Большая синяя муха громко билась меж стекол.
— Вж-жик! Вж-жик! — жужжала она.
— Тук-тук! — стучала о стекло.
Это же паровоз! Он стремительно мчится вперед, осыпая все вокруг горячими искрами, стучит колесами, пыхтит от усталости; лес отодвигается в сторону, деревья в испуге поджимают мохнатые лапы… Теперь обязательно надо проснуться! Она уже знает, что будет дальше, ничего нельзя изменить, все будет так, как произошло, но она не просыпается и видит, как девочка стоит на рельсах и собирает выпавшие из корзины грибы. Паровоз загудел. Страшно — на всю тайгу. Залязгал вагонами, большие красные колеса уперлись, схваченные тормозами, но состав — длиной до горизонта — все еще подминал под себя полотно… Оля пытается разлепить скованные сонной немотой губы. Закричать! Почему она стоит? Неужели не видит, как надвигается на нее окутанное дымом чудище?.. Царапая до крови ладони, Оля карабкается по насыпи, чтобы успеть, оттолкнуть, помочь, но в этот миг чья-то сильная рука отбрасывает девочку прочь, она падает в кусты, а по насыпи медленно скатываются тугие круглые маслята…
Муха наконец угомонилась.
Оля, блаженно потягиваясь, натянула одеяло до подбородка и громко зевнула.

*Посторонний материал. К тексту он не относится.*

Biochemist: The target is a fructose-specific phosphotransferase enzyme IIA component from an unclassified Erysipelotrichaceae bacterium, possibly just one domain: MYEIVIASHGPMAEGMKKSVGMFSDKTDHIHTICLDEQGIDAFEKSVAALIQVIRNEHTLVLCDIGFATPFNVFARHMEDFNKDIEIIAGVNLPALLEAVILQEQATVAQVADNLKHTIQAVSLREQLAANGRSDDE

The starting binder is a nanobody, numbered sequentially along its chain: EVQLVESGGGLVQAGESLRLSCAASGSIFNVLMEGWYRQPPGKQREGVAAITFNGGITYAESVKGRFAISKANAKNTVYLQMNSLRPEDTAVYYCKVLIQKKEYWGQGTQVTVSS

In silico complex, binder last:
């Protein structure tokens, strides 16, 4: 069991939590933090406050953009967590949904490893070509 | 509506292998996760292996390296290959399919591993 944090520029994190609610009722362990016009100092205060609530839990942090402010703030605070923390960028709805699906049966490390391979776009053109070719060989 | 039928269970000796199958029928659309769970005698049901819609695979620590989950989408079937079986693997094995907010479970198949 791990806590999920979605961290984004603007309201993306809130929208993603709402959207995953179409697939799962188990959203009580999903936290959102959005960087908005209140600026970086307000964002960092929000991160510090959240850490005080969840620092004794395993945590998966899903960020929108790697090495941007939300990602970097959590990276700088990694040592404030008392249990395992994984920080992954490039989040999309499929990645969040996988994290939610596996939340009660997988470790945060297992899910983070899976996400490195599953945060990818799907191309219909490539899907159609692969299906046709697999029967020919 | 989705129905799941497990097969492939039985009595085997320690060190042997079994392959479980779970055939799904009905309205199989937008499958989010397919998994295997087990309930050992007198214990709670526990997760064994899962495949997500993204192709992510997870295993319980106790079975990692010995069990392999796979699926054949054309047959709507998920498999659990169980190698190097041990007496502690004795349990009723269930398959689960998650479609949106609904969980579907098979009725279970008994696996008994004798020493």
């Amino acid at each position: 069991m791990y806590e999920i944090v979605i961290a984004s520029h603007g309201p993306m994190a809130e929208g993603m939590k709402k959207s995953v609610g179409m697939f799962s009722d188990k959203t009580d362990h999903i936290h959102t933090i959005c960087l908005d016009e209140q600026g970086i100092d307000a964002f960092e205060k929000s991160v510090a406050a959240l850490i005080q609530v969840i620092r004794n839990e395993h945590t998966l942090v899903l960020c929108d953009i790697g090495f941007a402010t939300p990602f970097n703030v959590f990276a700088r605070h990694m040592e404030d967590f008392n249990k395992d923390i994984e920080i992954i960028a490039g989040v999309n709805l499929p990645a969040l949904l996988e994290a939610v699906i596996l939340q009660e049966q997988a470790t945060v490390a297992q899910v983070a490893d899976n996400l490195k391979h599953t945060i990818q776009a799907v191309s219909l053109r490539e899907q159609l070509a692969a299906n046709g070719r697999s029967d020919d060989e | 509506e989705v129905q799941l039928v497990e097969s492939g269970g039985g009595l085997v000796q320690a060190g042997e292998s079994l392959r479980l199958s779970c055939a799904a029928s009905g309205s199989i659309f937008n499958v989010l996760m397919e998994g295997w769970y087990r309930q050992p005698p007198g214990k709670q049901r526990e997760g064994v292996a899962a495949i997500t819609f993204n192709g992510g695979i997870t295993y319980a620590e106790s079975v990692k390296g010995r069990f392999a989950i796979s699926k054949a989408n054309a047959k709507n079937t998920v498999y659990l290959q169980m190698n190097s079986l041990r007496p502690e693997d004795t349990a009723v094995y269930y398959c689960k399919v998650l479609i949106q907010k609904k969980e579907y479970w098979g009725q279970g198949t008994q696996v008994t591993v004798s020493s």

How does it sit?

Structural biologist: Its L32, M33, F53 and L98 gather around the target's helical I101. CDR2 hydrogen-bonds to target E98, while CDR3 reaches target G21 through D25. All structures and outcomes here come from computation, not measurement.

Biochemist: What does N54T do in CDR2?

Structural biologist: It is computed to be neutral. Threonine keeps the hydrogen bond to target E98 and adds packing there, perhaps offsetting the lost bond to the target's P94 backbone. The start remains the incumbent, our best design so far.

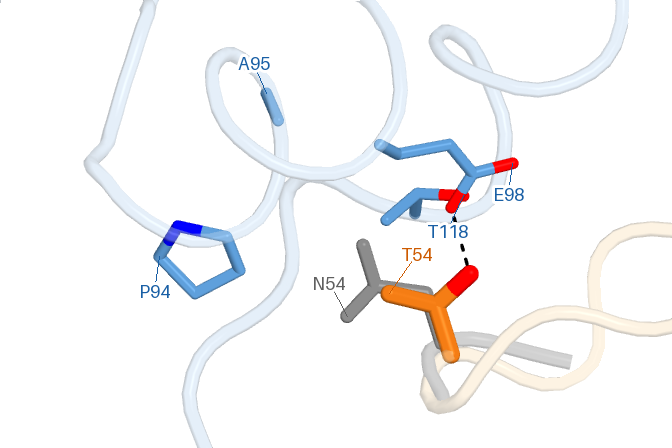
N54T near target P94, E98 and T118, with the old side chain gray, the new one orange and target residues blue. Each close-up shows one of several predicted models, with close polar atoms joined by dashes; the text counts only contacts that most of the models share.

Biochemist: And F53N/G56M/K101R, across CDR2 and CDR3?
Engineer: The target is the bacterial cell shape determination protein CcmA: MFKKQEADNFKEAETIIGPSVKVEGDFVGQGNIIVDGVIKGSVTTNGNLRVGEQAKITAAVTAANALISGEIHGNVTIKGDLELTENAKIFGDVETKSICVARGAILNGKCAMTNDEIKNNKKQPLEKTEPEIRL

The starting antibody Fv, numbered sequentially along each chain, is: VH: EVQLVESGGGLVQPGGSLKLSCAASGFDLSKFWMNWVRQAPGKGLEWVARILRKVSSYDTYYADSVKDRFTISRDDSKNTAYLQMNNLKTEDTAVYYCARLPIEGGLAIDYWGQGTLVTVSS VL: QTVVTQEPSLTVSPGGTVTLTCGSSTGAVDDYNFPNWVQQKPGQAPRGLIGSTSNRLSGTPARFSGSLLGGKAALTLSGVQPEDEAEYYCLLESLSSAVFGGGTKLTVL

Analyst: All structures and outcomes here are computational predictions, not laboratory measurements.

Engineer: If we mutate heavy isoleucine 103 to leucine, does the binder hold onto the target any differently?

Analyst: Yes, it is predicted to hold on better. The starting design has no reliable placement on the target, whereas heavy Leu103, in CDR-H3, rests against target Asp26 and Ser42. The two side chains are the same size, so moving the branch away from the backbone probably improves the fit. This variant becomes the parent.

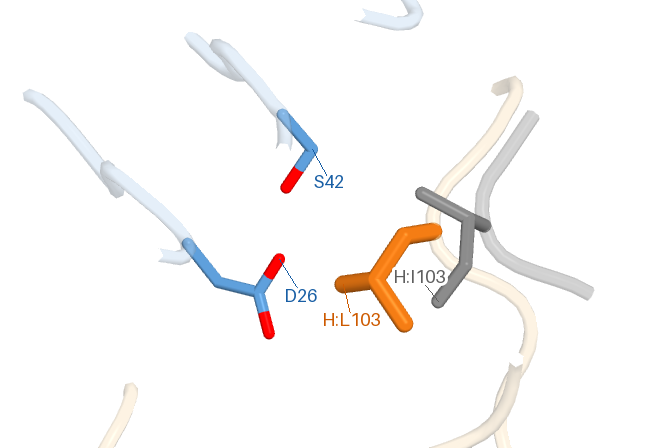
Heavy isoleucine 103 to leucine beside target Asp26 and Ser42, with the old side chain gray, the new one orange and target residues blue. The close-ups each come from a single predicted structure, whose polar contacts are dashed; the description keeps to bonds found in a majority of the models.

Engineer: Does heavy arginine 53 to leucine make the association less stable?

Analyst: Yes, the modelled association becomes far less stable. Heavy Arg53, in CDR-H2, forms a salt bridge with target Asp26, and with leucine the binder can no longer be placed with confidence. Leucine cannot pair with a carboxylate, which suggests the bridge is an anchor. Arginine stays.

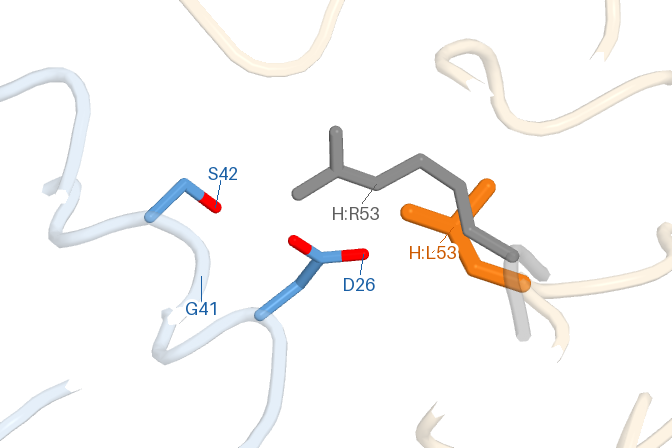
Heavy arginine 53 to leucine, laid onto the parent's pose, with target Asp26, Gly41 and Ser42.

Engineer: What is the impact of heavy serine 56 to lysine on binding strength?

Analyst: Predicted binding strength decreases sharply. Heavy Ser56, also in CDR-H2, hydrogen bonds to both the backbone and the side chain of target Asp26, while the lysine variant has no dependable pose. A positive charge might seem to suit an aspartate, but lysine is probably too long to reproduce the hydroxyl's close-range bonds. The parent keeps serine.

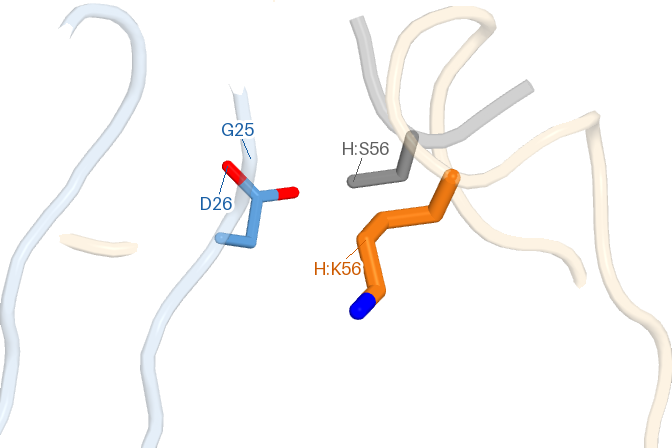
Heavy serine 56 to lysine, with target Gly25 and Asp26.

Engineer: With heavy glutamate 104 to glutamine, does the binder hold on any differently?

— Ты почему так рано? — послышался из соседней комнаты голос отца. — Я еще завтрак не приготовил.
Действительно, почему? Сегодня воскресенье, можно поваляться, единственный день, когда не надо, дожевывая на ходу бутерброд, мчаться сломя голову… И вдруг вспомнила: Иван Алексеевич! Ну конечно! Вот откуда этот сон. Она еще вчера решила сходить к нему. Выходит, совесть заговорила? Можно, оказывается, быть свиньей и не догадываться, что ты свинья…
Вчера она с подругами шла по улице, обсуждали пьесу, которую собирались ставить в Доме культуры, и тут на перекресток выехал Липягин. Она замедлила шаг, собираясь перебежать улицу и поздороваться, сказать, что давно хотела его навестить да все как-то не выберется, школа, будь она неладна, дыхнуть некогда; и вдруг увидела его потертую телогрейку, забрызганные грязью сапоги, плоскую, надвинутую на глаза кепку — согнувшийся, перебиравший руками, он показался ей похожим на паука, попавшего в собственную сеть… Она вздрогнула, по голове словно кто-то застучал: «Очнись, что с тобой?..» Может, всего на секунду она остановилась, на какой-то миг, но Липягин успел пересечь улицу и быстро покатил дальше. Она залилась краской. С головы до ног. Подруги вопросительно посмотрели на нее: что случилось? — «Я не пойду на репетицию, не хочется».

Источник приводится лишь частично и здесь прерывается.